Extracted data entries
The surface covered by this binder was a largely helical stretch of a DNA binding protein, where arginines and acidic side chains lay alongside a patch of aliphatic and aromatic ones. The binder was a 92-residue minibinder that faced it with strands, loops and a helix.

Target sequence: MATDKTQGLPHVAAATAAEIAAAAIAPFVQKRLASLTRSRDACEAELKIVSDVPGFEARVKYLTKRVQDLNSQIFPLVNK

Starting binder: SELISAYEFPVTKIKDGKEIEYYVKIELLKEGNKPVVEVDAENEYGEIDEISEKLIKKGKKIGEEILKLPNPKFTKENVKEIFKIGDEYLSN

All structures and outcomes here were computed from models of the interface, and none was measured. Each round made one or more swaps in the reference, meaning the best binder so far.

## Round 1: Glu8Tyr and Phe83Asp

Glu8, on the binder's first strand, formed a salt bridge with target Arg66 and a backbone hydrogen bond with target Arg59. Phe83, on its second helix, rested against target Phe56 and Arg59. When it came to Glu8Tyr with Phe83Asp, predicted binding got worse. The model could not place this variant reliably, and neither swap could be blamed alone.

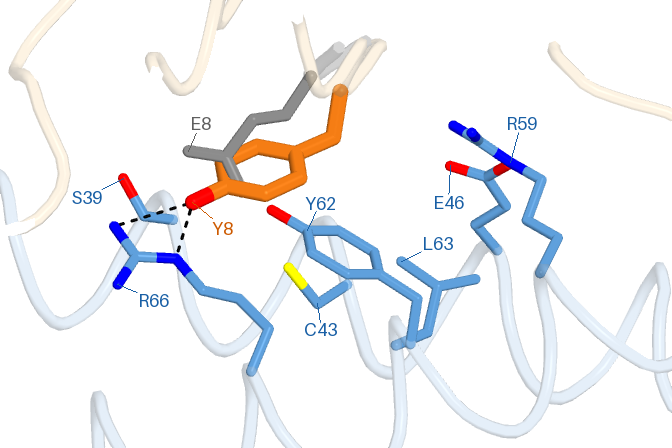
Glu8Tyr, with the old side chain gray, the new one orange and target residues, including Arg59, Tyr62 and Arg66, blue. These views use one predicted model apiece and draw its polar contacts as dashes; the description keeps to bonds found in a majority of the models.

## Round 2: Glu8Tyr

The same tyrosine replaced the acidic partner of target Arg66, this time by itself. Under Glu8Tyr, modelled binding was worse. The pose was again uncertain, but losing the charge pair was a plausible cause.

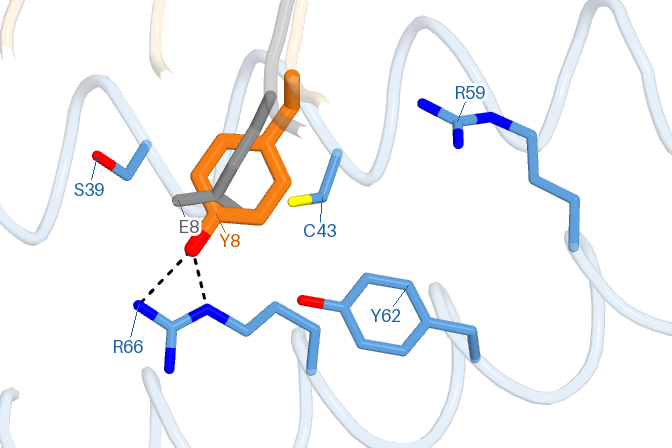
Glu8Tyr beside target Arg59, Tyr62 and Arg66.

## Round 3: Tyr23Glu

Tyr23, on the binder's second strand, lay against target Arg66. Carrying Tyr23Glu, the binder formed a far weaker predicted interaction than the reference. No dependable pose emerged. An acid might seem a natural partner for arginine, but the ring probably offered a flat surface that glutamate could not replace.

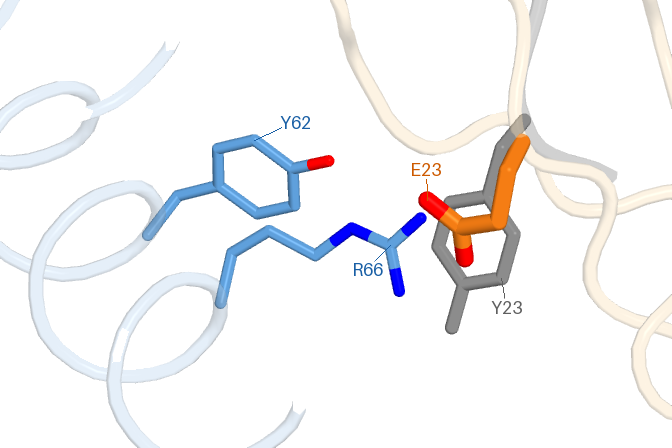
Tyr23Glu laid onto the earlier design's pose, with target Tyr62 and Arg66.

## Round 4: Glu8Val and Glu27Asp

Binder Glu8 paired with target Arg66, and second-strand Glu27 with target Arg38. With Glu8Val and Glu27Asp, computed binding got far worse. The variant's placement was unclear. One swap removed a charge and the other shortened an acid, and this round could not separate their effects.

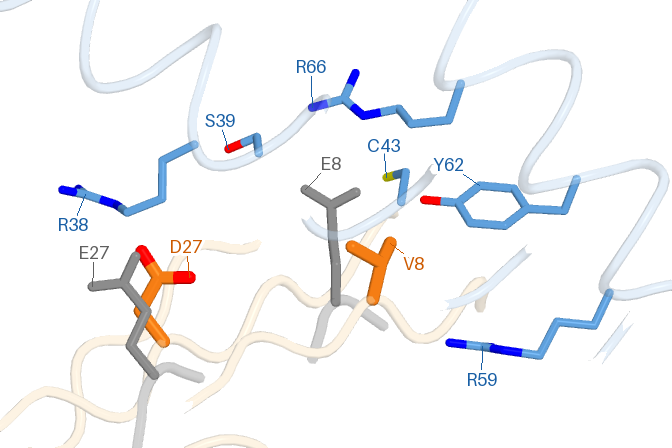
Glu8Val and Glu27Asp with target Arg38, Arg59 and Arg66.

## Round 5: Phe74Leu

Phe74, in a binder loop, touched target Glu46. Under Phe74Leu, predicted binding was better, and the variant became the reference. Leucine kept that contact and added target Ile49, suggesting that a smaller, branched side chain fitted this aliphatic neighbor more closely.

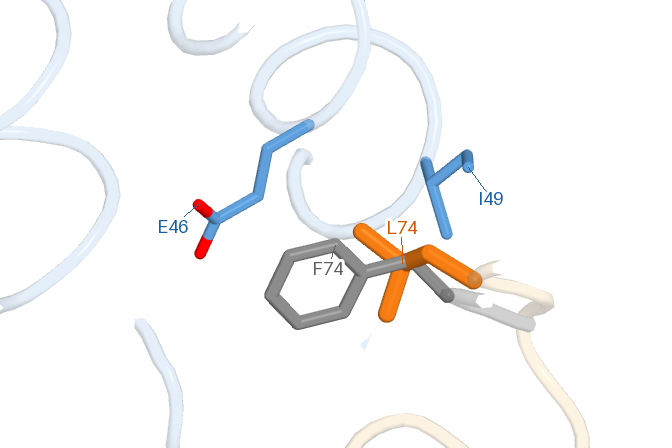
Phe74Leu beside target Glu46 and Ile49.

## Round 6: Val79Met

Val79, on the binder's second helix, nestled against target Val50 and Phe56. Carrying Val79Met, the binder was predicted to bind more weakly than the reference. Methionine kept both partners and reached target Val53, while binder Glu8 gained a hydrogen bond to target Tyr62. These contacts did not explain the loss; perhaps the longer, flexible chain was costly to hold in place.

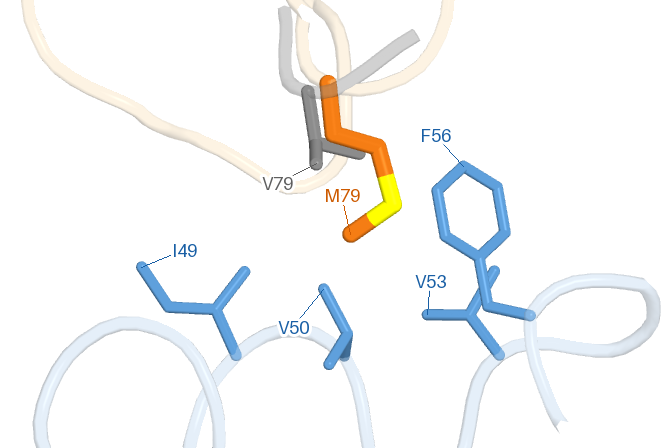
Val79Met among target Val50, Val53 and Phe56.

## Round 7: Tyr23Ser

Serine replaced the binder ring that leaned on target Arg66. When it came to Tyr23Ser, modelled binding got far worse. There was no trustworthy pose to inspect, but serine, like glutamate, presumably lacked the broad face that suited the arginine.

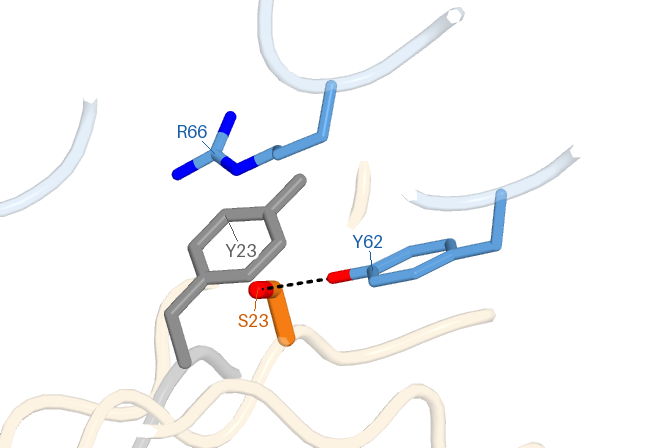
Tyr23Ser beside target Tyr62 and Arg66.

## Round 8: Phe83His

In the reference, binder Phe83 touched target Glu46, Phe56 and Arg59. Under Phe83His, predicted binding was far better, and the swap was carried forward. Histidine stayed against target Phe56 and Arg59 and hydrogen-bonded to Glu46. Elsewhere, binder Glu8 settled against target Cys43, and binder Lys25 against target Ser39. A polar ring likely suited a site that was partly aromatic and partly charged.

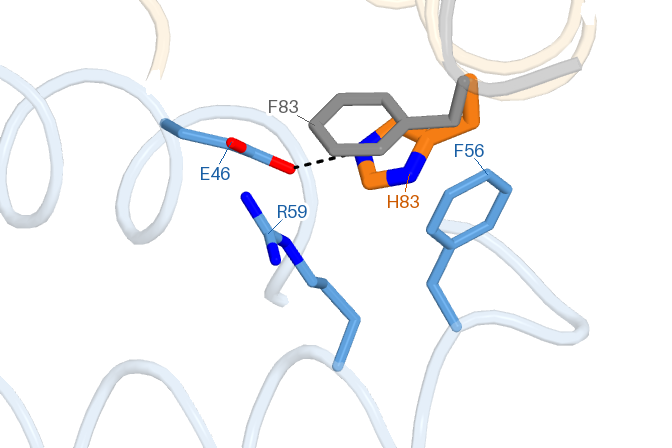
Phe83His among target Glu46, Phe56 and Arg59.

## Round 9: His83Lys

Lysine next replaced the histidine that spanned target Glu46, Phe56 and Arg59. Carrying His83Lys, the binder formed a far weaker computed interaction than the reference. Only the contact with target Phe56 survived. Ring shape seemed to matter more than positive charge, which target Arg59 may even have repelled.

● PROBLEM DETAILS
Leave out the pictures and reproduce the rest of the records exactly.

● SOLUTION FOR THIS EXERCISE
The surface covered by this binder was a largely helical stretch of a DNA binding protein, where arginines and acidic side chains lay alongside a patch of aliphatic and aromatic ones. The binder was a 92-residue minibinder that faced it with strands, loops and a helix.

Target sequence: MATDKTQGLPHVAAATAAEIAAAAIAPFVQKRLASLTRSRDACEAELKIVSDVPGFEARVKYLTKRVQDLNSQIFPLVNK

Starting binder: SELISAYEFPVTKIKDGKEIEYYVKIELLKEGNKPVVEVDAENEYGEIDEISEKLIKKGKKIGEEILKLPNPKFTKENVKEIFKIGDEYLSN

All structures and outcomes here were computed from models of the interface, and none was measured. Each round made one or more swaps in the reference, meaning the best binder so far.

## Round 1: Glu8Tyr and Phe83Asp

Glu8, on the binder's first strand, formed a salt bridge with target Arg66 and a backbone hydrogen bond with target Arg59. Phe83, on its second helix, rested against target Phe56 and Arg59. When it came to Glu8Tyr with Phe83Asp, predicted binding got worse. The model could not place this variant reliably, and neither swap could be blamed alone.

Glu8Tyr, with the old side chain gray, the new one orange and target residues, including Arg59, Tyr62 and Arg66, blue. These views use one predicted model apiece and draw its polar contacts as dashes; the description keeps to bonds found in a majority of the models.

## Round 2: Glu8Tyr

The same tyrosine replaced the acidic partner of target Arg66, this time by itself. Under Glu8Tyr, modelled binding was worse. The pose was again uncertain, but losing the charge pair was a plausible cause.

Glu8Tyr beside target Arg59, Tyr62 and Arg66.

## Round 3: Tyr23Glu

Tyr23, on the binder's second strand, lay against target Arg66. Carrying Tyr23Glu, the binder formed a far weaker predicted interaction than the reference. No dependable pose emerged. An acid might seem a natural partner for arginine, but the ring probably offered a flat surface that glutamate could not replace.

Tyr23Glu laid onto the earlier design's pose, with target Tyr62 and Arg66.

## Round 4: Glu8Val and Glu27Asp

Binder Glu8 paired with target Arg66, and second-strand Glu27 with target Arg38. With Glu8Val and Glu27Asp, computed binding got far worse. The variant's placement was unclear. One swap removed a charge and the other shortened an acid, and this round could not separate their effects.

Glu8Val and Glu27Asp with target Arg38, Arg59 and Arg66.

## Round 5: Phe74Leu

Phe74, in a binder loop, touched target Glu46. Under Phe74Leu, predicted binding was better, and the variant became the reference. Leucine kept that contact and added target Ile49, suggesting that a smaller, branched side chain fitted this aliphatic neighbor more closely.

Phe74Leu beside target Glu46 and Ile49.

## Round 6: Val79Met

Val79, on the binder's second helix, nestled against target Val50 and Phe56. Carrying Val79Met, the binder was predicted to bind more weakly than the reference. Methionine kept both partners and reached target Val53, while binder Glu8 gained a hydrogen bond to target Tyr62. These contacts did not explain the loss; perhaps the longer, flexible chain was costly to hold in place.

Val79Met among target Val50, Val53 and Phe56.

## Round 7: Tyr23Ser

Serine replaced the binder ring that leaned on target Arg66. When it came to Tyr23Ser, modelled binding got far worse. There was no trustworthy pose to inspect, but serine, like glutamate, presumably lacked the broad face that suited the arginine.

Tyr23Ser beside target Tyr62 and Arg66.

## Round 8: Phe83His

In the reference, binder Phe83 touched target Glu46, Phe56 and Arg59. Under Phe83His, predicted binding was far better, and the swap was carried forward. Histidine stayed against target Phe56 and Arg59 and hydrogen-bonded to Glu46. Elsewhere, binder Glu8 settled against target Cys43, and binder Lys25 against target Ser39. A polar ring likely suited a site that was partly aromatic and partly charged.

Phe83His among target Glu46, Phe56 and Arg59.

## Round 9: His83Lys

Lysine next replaced the histidine that spanned target Glu46, Phe56 and Arg59. Carrying His83Lys, the binder formed a far weaker computed interaction than the reference. Only the contact with target Phe56 survived. Ring shape seemed to matter more than positive charge, which target Arg59 may even have repelled.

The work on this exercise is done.